▸ **EXERCISE**: In the records below, reproduce exactly the lines from the one containing "Ile21Val near target Val63 and Arg67." through the one containing "Glu30Gln, overlaid on", both included, and omit the pictures.

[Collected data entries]
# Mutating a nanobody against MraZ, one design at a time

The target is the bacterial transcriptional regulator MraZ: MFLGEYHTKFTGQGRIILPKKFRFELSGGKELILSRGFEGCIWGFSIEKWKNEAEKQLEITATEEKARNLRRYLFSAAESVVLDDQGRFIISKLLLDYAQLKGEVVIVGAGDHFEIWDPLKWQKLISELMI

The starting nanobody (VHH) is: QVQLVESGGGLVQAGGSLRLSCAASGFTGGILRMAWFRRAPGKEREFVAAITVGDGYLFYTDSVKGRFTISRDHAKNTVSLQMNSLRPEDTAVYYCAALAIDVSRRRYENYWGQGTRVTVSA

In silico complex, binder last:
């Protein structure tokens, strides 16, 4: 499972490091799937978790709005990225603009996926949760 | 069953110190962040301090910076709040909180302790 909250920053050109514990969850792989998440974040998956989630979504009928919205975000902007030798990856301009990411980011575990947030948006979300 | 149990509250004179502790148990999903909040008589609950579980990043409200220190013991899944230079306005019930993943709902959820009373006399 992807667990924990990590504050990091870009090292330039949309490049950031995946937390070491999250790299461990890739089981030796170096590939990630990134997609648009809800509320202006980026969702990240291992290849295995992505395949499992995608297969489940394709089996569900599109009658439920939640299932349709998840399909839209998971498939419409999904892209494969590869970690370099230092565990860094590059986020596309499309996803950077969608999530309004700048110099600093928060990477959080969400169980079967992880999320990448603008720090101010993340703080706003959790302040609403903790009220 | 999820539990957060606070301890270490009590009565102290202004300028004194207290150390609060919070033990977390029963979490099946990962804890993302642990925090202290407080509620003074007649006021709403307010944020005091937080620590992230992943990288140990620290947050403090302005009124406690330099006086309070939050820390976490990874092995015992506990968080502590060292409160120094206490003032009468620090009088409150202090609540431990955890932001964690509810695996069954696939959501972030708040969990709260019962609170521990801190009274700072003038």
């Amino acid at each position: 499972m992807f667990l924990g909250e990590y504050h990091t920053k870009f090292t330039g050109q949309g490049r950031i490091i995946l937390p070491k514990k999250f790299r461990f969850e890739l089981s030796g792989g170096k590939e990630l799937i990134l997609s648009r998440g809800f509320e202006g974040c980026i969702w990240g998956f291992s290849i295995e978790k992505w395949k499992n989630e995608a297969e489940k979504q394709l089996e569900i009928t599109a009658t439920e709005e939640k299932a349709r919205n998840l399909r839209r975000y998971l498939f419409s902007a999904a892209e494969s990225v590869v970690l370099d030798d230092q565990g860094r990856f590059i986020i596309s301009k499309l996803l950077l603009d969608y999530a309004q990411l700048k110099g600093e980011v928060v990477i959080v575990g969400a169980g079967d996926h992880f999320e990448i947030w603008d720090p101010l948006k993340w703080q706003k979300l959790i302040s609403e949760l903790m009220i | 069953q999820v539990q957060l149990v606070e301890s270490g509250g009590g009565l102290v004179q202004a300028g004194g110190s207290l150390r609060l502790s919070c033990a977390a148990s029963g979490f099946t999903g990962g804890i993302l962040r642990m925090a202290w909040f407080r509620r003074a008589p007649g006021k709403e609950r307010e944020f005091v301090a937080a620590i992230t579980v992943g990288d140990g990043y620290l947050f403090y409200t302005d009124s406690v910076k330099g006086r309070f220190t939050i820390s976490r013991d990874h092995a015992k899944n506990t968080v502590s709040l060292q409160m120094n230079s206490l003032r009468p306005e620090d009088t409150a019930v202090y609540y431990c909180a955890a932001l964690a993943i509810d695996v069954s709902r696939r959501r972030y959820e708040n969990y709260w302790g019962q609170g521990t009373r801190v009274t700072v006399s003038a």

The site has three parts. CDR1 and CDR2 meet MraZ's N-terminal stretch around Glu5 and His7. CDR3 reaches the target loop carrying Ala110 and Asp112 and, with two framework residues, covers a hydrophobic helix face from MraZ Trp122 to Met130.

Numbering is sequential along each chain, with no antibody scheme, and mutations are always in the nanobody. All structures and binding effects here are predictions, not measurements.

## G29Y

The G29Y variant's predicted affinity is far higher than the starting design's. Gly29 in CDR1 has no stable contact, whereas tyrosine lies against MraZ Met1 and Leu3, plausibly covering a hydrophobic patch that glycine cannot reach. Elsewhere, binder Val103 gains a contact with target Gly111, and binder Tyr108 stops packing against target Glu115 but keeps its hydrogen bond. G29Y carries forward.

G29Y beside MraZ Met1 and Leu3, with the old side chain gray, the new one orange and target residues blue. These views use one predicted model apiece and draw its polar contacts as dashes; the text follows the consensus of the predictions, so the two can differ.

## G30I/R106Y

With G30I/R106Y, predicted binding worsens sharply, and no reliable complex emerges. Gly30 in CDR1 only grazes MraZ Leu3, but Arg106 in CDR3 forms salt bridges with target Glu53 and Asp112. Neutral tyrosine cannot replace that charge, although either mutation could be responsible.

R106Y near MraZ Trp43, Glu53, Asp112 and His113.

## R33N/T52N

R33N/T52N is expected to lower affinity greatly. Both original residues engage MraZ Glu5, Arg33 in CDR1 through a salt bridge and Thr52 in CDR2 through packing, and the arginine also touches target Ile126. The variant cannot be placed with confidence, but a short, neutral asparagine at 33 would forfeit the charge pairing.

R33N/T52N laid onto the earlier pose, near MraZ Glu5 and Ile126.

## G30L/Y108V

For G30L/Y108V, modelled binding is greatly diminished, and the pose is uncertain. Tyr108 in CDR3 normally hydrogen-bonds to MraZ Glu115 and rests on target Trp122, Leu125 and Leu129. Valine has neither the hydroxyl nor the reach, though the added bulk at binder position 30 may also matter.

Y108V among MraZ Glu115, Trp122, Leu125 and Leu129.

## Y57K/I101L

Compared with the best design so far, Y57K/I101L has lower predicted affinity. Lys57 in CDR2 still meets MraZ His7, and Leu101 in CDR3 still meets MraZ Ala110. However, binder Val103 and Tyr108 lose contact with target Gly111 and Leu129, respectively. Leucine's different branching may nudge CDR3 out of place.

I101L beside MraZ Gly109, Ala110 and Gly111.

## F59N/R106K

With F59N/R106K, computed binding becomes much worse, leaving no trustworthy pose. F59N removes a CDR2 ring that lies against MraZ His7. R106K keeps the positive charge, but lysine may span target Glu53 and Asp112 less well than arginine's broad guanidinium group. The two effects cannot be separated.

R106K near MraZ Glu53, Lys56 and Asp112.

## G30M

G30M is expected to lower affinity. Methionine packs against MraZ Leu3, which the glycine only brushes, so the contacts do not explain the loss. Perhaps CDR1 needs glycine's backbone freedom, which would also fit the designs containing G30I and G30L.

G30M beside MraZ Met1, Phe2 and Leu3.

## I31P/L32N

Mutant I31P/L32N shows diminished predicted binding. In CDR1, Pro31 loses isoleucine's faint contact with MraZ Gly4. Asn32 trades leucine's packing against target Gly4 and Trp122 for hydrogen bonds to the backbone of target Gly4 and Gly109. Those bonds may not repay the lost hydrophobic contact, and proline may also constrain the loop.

==

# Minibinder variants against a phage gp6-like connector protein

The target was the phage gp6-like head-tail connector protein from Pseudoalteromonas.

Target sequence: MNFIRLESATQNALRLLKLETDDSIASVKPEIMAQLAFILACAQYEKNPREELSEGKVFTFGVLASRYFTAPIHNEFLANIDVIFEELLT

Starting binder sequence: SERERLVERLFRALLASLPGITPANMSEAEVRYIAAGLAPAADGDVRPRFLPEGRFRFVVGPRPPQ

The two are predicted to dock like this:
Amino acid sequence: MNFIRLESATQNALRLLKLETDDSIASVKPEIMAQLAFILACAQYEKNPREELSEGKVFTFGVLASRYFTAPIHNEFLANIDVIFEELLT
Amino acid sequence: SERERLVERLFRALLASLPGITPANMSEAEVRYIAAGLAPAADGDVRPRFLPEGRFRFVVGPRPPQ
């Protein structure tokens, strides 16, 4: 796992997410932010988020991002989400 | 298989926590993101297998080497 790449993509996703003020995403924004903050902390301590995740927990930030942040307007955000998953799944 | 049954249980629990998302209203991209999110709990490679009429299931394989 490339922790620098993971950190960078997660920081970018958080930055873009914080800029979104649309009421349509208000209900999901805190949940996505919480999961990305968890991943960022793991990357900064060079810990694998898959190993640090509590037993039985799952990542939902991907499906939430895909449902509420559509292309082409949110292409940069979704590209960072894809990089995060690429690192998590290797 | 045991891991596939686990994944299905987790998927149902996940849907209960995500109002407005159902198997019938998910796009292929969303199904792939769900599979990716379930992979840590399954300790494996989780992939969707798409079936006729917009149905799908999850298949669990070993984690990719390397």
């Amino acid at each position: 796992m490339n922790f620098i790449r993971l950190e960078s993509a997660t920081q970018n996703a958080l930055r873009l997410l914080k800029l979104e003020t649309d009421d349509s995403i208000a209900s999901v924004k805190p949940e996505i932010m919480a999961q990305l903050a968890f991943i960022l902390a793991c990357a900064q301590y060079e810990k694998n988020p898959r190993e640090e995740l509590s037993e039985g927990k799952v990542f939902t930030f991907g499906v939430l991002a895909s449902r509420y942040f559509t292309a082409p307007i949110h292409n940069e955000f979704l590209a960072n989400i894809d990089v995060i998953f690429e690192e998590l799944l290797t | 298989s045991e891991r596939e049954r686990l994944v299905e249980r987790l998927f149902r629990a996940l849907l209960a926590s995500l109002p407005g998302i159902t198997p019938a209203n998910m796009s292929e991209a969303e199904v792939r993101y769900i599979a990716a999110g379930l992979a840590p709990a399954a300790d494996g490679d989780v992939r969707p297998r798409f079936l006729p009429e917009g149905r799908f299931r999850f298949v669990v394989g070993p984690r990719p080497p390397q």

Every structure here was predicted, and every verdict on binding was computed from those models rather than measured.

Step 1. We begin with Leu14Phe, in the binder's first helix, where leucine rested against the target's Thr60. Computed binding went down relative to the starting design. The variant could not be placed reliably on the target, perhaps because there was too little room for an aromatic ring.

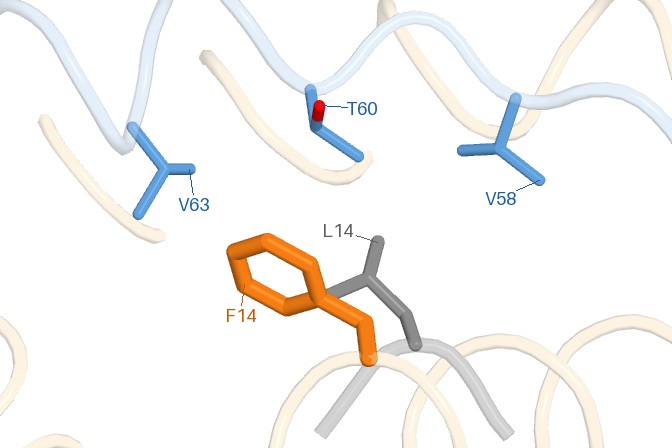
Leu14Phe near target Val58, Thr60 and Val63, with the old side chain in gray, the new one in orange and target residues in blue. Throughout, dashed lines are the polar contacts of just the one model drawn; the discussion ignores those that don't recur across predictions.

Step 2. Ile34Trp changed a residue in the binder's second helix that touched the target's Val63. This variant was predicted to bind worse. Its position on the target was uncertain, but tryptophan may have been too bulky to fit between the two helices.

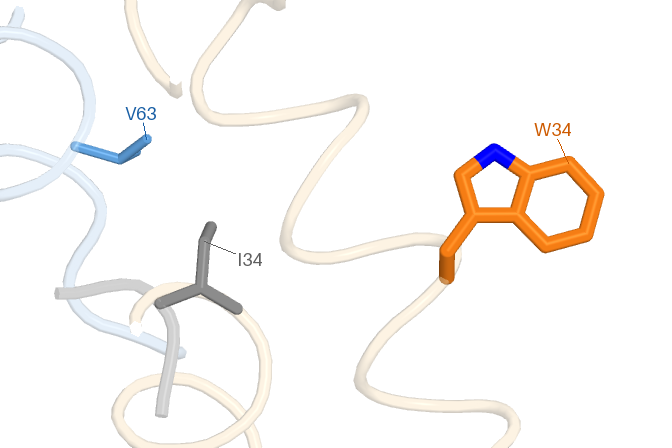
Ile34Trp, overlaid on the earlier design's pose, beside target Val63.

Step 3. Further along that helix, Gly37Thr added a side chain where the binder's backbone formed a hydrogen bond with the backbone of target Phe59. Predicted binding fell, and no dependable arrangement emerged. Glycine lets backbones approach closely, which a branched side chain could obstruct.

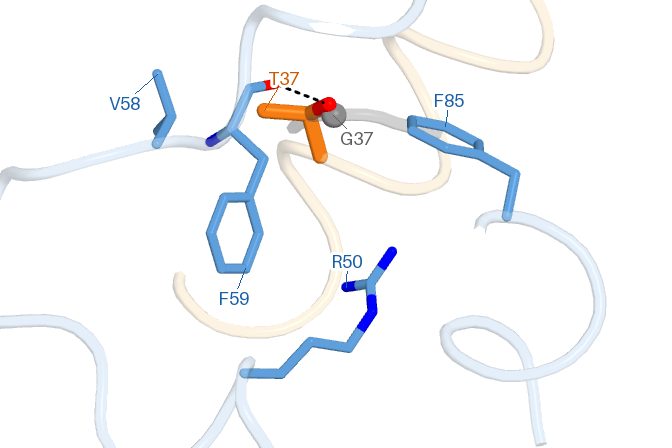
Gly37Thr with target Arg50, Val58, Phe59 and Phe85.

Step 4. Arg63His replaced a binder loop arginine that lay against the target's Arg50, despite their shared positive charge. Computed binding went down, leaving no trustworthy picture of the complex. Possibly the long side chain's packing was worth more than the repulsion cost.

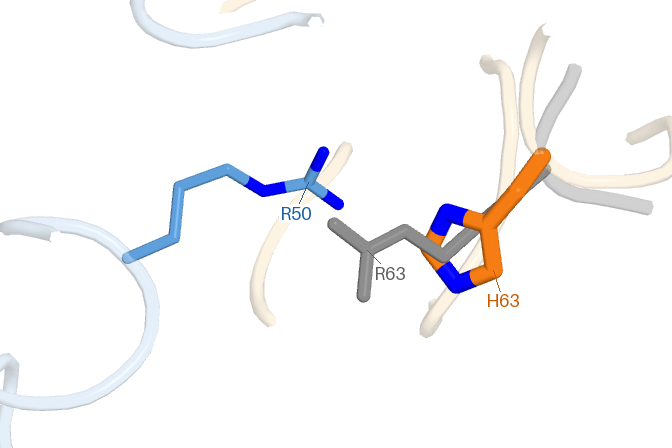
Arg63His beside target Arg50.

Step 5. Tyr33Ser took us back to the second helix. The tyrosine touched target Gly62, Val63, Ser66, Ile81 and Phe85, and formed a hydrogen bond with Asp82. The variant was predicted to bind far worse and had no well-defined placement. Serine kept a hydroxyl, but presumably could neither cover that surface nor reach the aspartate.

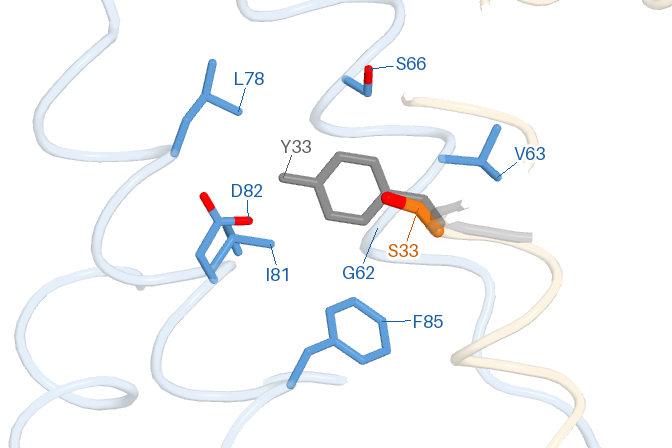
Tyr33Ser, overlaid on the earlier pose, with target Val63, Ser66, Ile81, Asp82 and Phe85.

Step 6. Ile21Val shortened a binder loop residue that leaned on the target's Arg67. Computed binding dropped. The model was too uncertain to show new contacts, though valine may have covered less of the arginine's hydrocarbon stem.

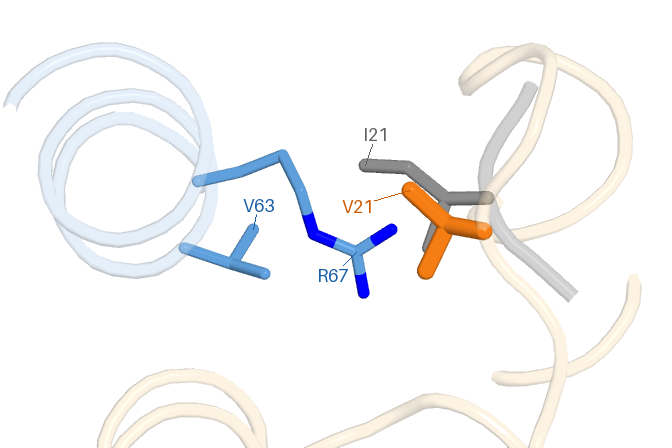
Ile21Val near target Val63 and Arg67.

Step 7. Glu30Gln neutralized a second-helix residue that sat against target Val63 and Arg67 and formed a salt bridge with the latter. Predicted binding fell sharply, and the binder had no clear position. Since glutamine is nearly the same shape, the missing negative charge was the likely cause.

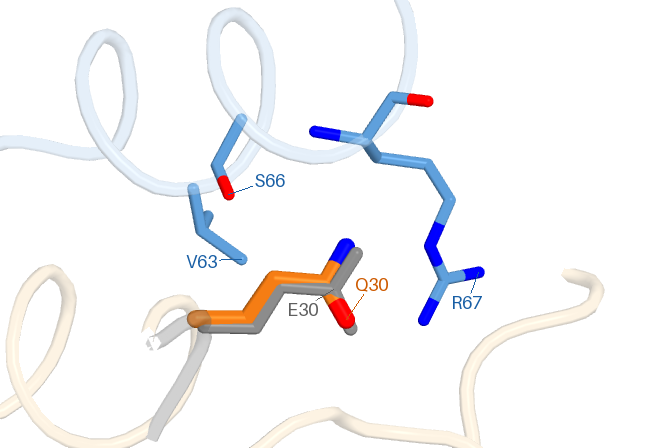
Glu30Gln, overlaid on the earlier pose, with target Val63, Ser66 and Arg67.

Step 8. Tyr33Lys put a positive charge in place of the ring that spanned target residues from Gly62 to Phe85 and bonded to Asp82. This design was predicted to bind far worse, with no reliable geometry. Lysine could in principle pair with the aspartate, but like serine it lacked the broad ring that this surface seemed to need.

▸ **SOLUTION FOR THIS PROBLEM**:
Ile21Val near target Val63 and Arg67.

Step 7. Glu30Gln neutralized a second-helix residue that sat against target Val63 and Arg67 and formed a salt bridge with the latter. Predicted binding fell sharply, and the binder had no clear position. Since glutamine is nearly the same shape, the missing negative charge was the likely cause.

Glu30Gln, overlaid on the earlier pose, with target Val63, Ser66 and Arg67.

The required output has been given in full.